Por ahora, la mayoría de préstamos de software permanecen bien por encima de niveles de tensión, y hay poca evidencia de incumplimientos de convenios generalizados. Las propias coberturas de Apollo son, en parte, precautorias. Aun así, las apuestas sugieren que titanes del crédito privado están reposicionando carteras antes de que señales de advertencia parpadeen más ampliamente.

El análisis de agencias de calificación ha comenzado a hacer eco de esas preocupaciones.

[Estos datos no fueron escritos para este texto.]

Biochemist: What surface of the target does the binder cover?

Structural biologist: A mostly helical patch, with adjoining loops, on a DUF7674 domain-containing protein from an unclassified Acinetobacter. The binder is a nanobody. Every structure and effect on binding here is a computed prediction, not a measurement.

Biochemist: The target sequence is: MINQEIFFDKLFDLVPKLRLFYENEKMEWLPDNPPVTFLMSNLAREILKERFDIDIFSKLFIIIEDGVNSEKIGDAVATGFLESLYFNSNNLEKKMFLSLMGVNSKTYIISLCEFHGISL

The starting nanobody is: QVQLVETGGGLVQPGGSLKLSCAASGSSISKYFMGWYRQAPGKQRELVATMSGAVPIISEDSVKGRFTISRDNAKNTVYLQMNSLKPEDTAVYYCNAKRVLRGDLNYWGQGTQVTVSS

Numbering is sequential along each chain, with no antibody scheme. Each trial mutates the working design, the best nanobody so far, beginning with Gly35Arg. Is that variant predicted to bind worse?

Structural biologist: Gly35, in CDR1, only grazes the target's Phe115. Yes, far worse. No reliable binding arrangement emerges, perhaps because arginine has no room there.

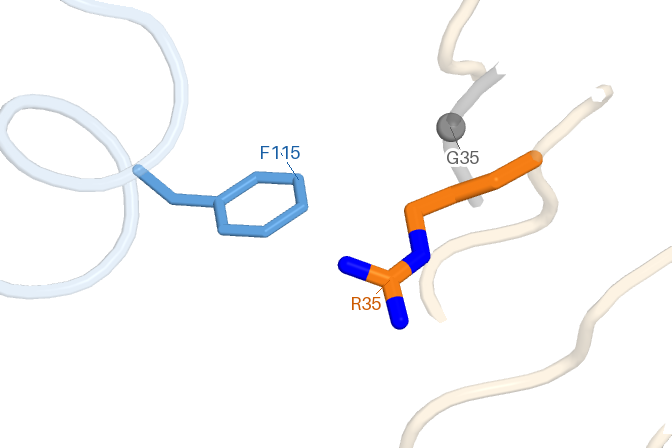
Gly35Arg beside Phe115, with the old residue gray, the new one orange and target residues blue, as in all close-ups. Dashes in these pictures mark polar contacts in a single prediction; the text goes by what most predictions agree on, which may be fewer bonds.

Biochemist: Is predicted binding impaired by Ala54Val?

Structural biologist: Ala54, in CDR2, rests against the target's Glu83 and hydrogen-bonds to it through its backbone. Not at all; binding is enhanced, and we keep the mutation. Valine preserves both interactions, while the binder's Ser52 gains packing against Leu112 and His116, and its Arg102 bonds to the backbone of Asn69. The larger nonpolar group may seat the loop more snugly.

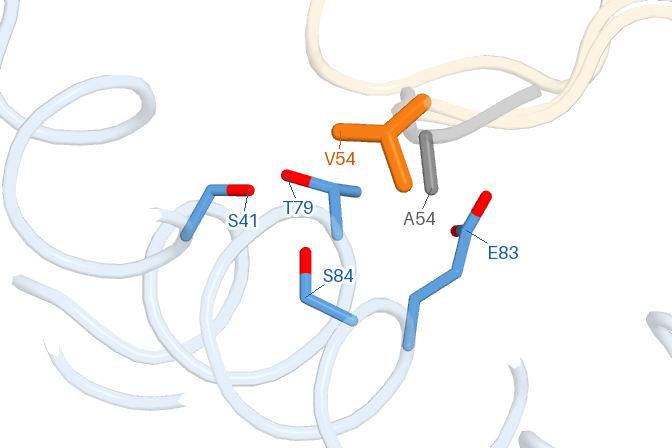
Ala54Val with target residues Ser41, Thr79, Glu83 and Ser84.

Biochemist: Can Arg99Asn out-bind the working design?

Reportes de este verano señalaron que competidores nativos de IA podrían alcanzar escala comercial más rápidamente que olas disruptivas anteriores tales como computación en la nube, dejando menos tiempo a proveedores heredados para readaptarse. Menor fidelización de clientes podría traducirse en márgenes más ajustados, ratios de cobertura de intereses más débiles y, finalmente, valores de recuperación menores para acreedores.

En ese ambiente, cubrir o reducir directamente exposición de software es una palanca que gestores pueden activar. Otra es presionar a prestatarios para adoptar IA proactivamente —incorporando la tecnología dentro de productos y funciones de soporte para preservar adhesión de cliente. Ejecutivos de Apollo comunicaron a socios limitados que están trabajando con empresas de cartera para acelerar pilotos de IA incluso conforme reducen riesgo de crédito a nivel de fondo.

Sin duda, algunos inversores ven la IA como potenciador, no amenaza, para software empresarial. La automatización podría reducir costos de desarrollo, expandir mercados direccionables y profundizar análisis de clientes, va el argumento alcista. Pero la postura de Apollo destaca una división creciente: hasta que ganadores y perdedores sean más claros, asignadores de capital parecen menos dispuestos a tratar el sector como monolito.

Participantes veteranos del mercado trazan paralelos a la transición de principios de los 2000 de licencias en instalaciones a suscripciones en la nube. Esa transición finalmente recompensó proveedores ágiles y castigó rezagados —pero también creó episodios de volatilidad de préstamos cuando perfiles de flujo de efectivo cambiaron. La IA, con su potencial de rescribir no solo modelos de entrega sino conjuntos de características completos, podría comprimir ese período de ajuste.

Ya sea que las posiciones cortas de Apollo den resultados sigue por verse. Si precios de préstamos permanecen firmes, las coberturas modestas podrían expirar con impacto mínimo en retornos. Si la adopción de IA acelera disrupción más rápido que lo actualmente modelado, sin embargo, las operaciones podrían amortiguar desempeño de cartera más amplio.

De cualquier manera, el reposicionamiento de la firma marca un punto de inflexión notable. Un sector una vez visto como joya de la corona del crédito privado ahora enfrenta suficiente incertidumbre que un asignador destacado está activamente apostando que partes de él tropezarán. Conforme la IA continúa su avance rápido, más gestores podrían concluir que el préstamo de software probado y verdadero ya no es la apuesta segura predeterminada que alguna vez pareció.